- [Task brief] Only the lines from the first line of the records through the line containing "The target was" belong in the answer. Copy them exactly.

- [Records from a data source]
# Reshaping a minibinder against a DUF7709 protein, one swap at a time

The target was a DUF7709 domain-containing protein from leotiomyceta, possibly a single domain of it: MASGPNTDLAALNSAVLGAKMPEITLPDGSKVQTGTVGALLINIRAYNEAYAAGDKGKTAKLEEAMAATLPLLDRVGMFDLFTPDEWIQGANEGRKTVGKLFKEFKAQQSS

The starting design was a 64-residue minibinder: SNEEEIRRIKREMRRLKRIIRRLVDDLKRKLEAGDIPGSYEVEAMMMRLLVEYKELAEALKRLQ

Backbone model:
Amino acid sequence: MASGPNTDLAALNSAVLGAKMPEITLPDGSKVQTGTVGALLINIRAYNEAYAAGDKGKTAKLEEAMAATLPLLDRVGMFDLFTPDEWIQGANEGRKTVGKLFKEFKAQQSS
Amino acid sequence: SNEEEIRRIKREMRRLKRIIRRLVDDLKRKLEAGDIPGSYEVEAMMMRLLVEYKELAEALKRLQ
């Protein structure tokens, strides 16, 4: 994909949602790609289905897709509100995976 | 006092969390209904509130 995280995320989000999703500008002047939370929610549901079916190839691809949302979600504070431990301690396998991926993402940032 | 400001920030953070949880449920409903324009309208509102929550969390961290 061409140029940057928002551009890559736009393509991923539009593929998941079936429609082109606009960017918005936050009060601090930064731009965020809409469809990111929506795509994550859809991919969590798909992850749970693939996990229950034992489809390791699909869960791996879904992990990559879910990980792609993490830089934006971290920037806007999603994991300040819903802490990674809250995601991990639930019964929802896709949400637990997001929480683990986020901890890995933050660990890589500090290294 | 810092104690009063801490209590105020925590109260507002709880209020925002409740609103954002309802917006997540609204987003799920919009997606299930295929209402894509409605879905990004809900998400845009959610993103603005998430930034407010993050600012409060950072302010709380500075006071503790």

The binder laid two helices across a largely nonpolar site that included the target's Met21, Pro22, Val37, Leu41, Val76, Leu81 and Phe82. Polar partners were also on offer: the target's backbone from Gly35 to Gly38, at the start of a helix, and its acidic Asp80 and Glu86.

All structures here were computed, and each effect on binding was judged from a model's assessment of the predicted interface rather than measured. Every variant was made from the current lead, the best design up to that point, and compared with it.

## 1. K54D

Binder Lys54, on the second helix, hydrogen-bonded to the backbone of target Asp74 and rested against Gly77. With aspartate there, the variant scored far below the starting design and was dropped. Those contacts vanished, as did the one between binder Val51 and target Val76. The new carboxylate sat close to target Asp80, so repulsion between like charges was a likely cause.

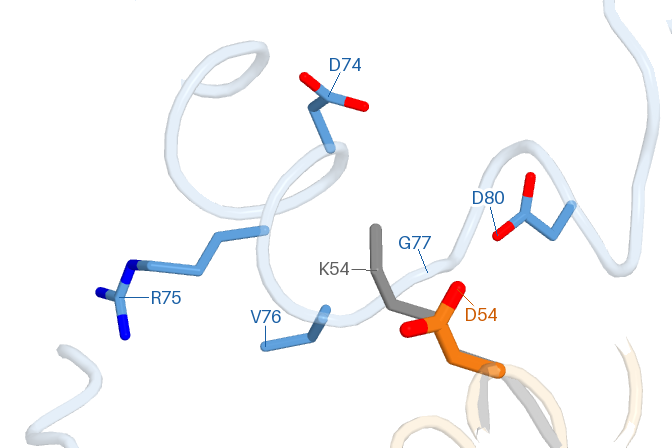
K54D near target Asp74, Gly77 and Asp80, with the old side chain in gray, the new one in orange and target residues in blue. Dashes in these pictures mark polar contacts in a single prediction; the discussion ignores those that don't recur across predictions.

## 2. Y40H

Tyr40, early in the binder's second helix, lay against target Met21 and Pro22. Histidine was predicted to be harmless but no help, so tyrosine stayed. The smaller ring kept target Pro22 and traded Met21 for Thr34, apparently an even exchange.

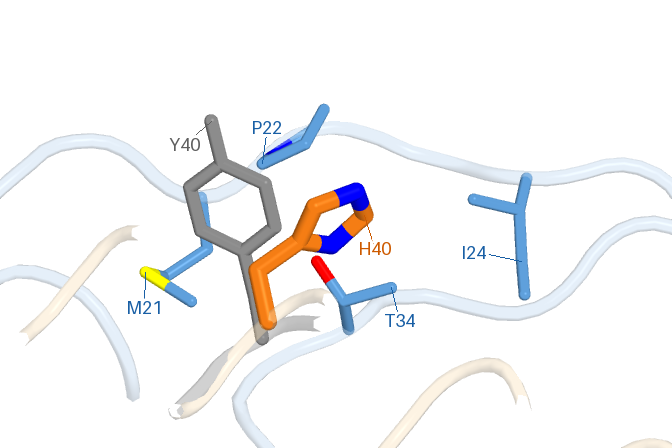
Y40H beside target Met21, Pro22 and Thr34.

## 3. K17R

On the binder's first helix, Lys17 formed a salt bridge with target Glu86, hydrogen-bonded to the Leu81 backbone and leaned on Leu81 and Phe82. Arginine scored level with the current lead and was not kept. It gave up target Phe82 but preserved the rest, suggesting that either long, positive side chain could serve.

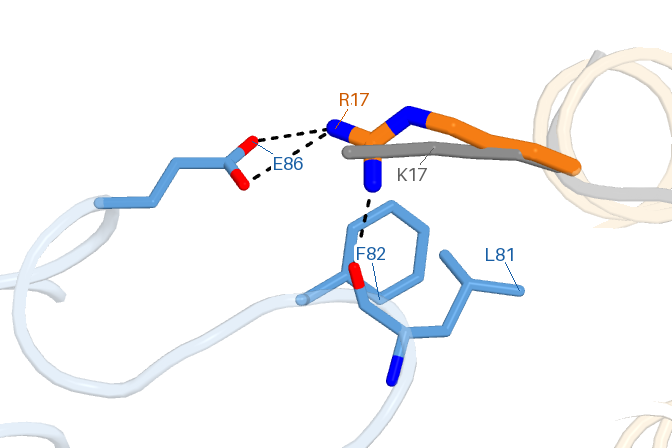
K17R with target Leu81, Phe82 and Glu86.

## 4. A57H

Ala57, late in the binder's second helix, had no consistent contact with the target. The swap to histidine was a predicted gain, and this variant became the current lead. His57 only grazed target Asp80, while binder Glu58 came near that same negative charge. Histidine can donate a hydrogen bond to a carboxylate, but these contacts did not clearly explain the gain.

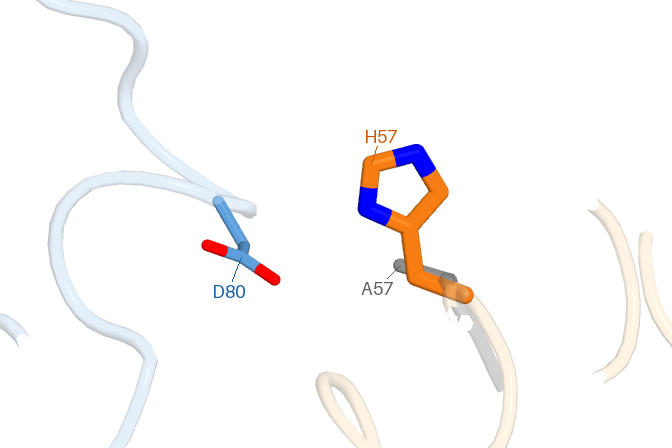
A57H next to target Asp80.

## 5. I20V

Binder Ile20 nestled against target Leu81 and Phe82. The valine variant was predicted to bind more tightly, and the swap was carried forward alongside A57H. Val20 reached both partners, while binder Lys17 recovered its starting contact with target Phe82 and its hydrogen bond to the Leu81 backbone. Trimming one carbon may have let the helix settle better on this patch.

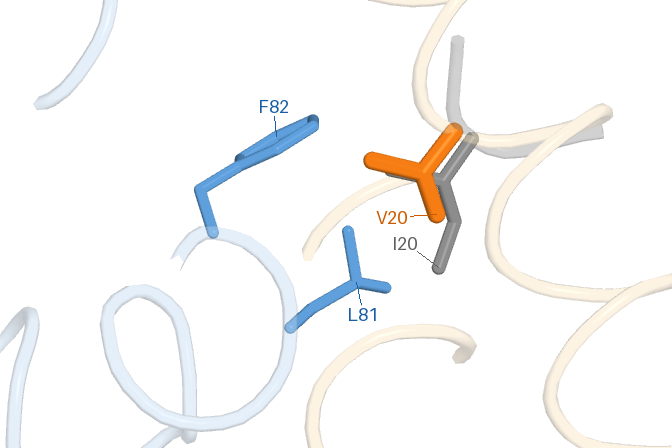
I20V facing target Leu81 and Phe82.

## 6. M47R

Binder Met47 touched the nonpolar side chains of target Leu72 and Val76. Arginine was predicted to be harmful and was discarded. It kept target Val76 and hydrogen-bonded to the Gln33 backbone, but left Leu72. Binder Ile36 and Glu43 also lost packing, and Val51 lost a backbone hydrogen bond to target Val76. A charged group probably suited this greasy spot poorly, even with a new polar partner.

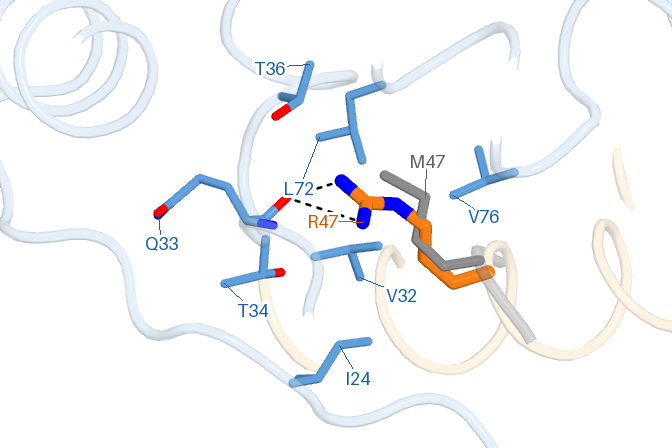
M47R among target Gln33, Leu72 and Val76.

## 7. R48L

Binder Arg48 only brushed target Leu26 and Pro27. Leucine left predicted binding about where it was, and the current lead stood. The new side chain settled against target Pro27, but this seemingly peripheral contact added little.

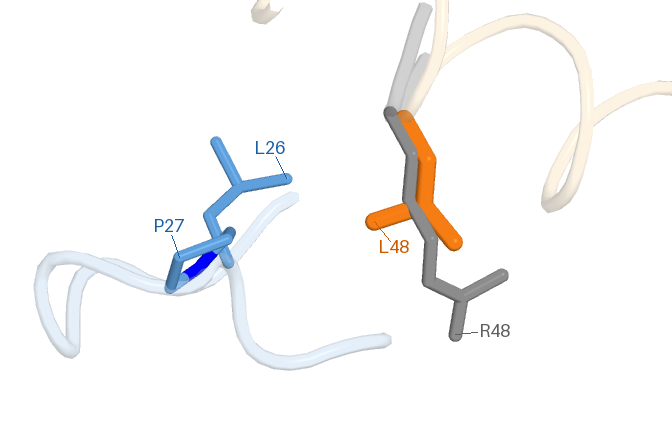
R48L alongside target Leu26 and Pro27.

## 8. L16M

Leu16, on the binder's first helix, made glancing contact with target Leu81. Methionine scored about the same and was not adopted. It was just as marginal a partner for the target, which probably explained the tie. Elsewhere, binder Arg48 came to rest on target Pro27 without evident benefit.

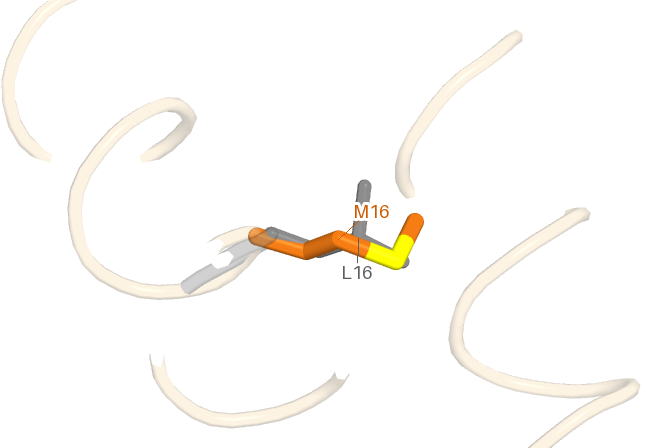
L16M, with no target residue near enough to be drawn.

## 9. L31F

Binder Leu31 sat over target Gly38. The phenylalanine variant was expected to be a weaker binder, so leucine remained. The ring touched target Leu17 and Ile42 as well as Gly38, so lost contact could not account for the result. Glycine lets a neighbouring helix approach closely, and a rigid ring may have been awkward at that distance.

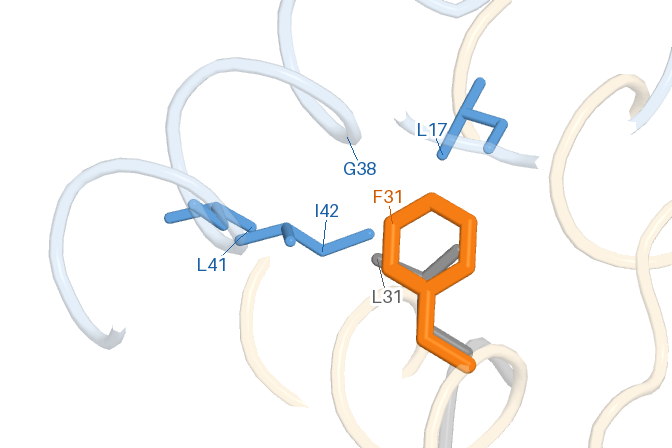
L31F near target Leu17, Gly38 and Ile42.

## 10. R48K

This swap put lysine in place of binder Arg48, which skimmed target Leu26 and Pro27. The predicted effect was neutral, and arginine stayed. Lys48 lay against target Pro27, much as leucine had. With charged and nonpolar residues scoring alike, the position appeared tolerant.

- [Final answer]
# Reshaping a minibinder against a DUF7709 protein, one swap at a time

The target was a DUF7709 domain-containing protein from leotiomyceta, possibly a single domain of it: MASGPNTDLAALNSAVLGAKMPEITLPDGSKVQTGTVGALLINIRAYNEAYAAGDKGKTAKLEEAMAATLPLLDRVGMFDLFTPDEWIQGANEGRKTVGKLFKEFKAQQSS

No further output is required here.